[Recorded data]
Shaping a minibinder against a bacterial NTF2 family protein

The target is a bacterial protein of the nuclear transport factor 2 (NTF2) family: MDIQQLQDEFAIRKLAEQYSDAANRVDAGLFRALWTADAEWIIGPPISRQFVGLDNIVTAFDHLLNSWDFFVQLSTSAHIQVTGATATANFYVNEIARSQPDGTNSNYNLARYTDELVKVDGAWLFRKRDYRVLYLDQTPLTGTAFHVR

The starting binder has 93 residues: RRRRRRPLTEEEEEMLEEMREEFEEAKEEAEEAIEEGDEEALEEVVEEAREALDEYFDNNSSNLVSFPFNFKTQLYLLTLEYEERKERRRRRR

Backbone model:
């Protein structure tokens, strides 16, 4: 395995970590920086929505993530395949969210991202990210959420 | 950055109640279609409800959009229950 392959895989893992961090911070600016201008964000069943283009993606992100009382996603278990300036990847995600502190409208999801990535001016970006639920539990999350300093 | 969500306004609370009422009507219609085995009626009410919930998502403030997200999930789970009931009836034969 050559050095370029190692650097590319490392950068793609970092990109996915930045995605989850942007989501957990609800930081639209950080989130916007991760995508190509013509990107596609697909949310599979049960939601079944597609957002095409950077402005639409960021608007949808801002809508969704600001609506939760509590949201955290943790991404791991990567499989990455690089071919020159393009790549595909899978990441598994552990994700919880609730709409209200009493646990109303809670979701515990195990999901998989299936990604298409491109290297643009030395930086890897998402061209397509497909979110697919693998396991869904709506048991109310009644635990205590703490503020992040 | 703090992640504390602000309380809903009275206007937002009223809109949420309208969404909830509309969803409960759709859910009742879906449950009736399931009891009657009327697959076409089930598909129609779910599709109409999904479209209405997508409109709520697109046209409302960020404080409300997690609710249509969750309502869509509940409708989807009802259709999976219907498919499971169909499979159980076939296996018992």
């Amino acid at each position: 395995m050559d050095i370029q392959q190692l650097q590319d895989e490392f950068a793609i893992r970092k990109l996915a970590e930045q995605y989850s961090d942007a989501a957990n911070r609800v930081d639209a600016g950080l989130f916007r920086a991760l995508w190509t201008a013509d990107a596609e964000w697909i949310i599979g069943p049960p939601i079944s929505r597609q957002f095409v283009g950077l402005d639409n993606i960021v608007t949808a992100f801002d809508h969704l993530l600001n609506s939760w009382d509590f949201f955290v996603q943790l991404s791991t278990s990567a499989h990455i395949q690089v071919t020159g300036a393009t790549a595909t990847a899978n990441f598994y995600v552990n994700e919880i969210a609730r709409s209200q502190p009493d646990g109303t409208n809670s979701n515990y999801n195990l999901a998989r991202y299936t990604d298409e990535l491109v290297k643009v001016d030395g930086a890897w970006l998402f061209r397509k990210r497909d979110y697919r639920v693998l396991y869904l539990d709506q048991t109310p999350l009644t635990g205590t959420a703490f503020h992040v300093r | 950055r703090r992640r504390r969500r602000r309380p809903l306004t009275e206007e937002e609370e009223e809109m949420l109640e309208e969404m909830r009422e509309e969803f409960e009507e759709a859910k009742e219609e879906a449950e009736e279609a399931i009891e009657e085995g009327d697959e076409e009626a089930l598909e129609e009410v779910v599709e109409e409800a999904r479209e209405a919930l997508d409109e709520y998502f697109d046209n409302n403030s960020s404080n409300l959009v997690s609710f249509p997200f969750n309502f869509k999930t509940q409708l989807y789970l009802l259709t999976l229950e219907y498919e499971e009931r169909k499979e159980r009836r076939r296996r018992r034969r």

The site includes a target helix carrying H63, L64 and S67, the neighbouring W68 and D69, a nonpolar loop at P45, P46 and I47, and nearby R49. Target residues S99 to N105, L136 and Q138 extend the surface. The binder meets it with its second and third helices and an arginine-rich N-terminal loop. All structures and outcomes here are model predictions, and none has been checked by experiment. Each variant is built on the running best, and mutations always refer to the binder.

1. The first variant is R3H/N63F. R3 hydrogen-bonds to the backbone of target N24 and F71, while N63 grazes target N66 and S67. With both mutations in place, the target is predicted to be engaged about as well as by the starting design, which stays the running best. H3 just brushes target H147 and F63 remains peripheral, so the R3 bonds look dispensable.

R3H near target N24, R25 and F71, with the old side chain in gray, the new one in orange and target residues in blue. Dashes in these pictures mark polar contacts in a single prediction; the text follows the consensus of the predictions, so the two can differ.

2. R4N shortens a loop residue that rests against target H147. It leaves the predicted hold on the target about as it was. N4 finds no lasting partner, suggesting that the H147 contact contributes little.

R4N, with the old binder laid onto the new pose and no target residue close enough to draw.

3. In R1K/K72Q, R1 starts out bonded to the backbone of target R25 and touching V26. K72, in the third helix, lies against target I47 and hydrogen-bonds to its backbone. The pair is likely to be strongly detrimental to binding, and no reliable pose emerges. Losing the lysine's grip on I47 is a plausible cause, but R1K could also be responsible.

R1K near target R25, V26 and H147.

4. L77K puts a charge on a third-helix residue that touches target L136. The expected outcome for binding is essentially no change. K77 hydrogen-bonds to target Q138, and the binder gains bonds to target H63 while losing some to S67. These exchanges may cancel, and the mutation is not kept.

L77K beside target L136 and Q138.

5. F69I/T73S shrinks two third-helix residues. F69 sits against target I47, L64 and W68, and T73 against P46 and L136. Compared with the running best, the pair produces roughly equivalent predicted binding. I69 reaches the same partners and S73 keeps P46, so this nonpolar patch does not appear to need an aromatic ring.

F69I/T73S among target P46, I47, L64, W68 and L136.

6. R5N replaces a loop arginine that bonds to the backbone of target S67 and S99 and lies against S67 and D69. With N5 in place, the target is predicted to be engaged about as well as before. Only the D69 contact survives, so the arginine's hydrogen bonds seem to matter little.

• **WORK INSTRUCTION**:
Every line that holds the word "predicted" should be copied from the records above.

• **RESPONSE FOR THIS EXERCISE**:
1. The first variant is R3H/N63F. R3 hydrogen-bonds to the backbone of target N24 and F71, while N63 grazes target N66 and S67. With both mutations in place, the target is predicted to be engaged about as well as by the starting design, which stays the running best. H3 just brushes target H147 and F63 remains peripheral, so the R3 bonds look dispensable.
2. R4N shortens a loop residue that rests against target H147. It leaves the predicted hold on the target about as it was. N4 finds no lasting partner, suggesting that the H147 contact contributes little.
5. F69I/T73S shrinks two third-helix residues. F69 sits against target I47, L64 and W68, and T73 against P46 and L136. Compared with the running best, the pair produces roughly equivalent predicted binding. I69 reaches the same partners and S73 keeps P46, so this nonpolar patch does not appear to need an aromatic ring.
6. R5N replaces a loop arginine that bonds to the backbone of target S67 and S99 and lies against S67 and D69. With N5 in place, the target is predicted to be engaged about as well as before. Only the D69 contact survives, so the arginine's hydrogen bonds seem to matter little.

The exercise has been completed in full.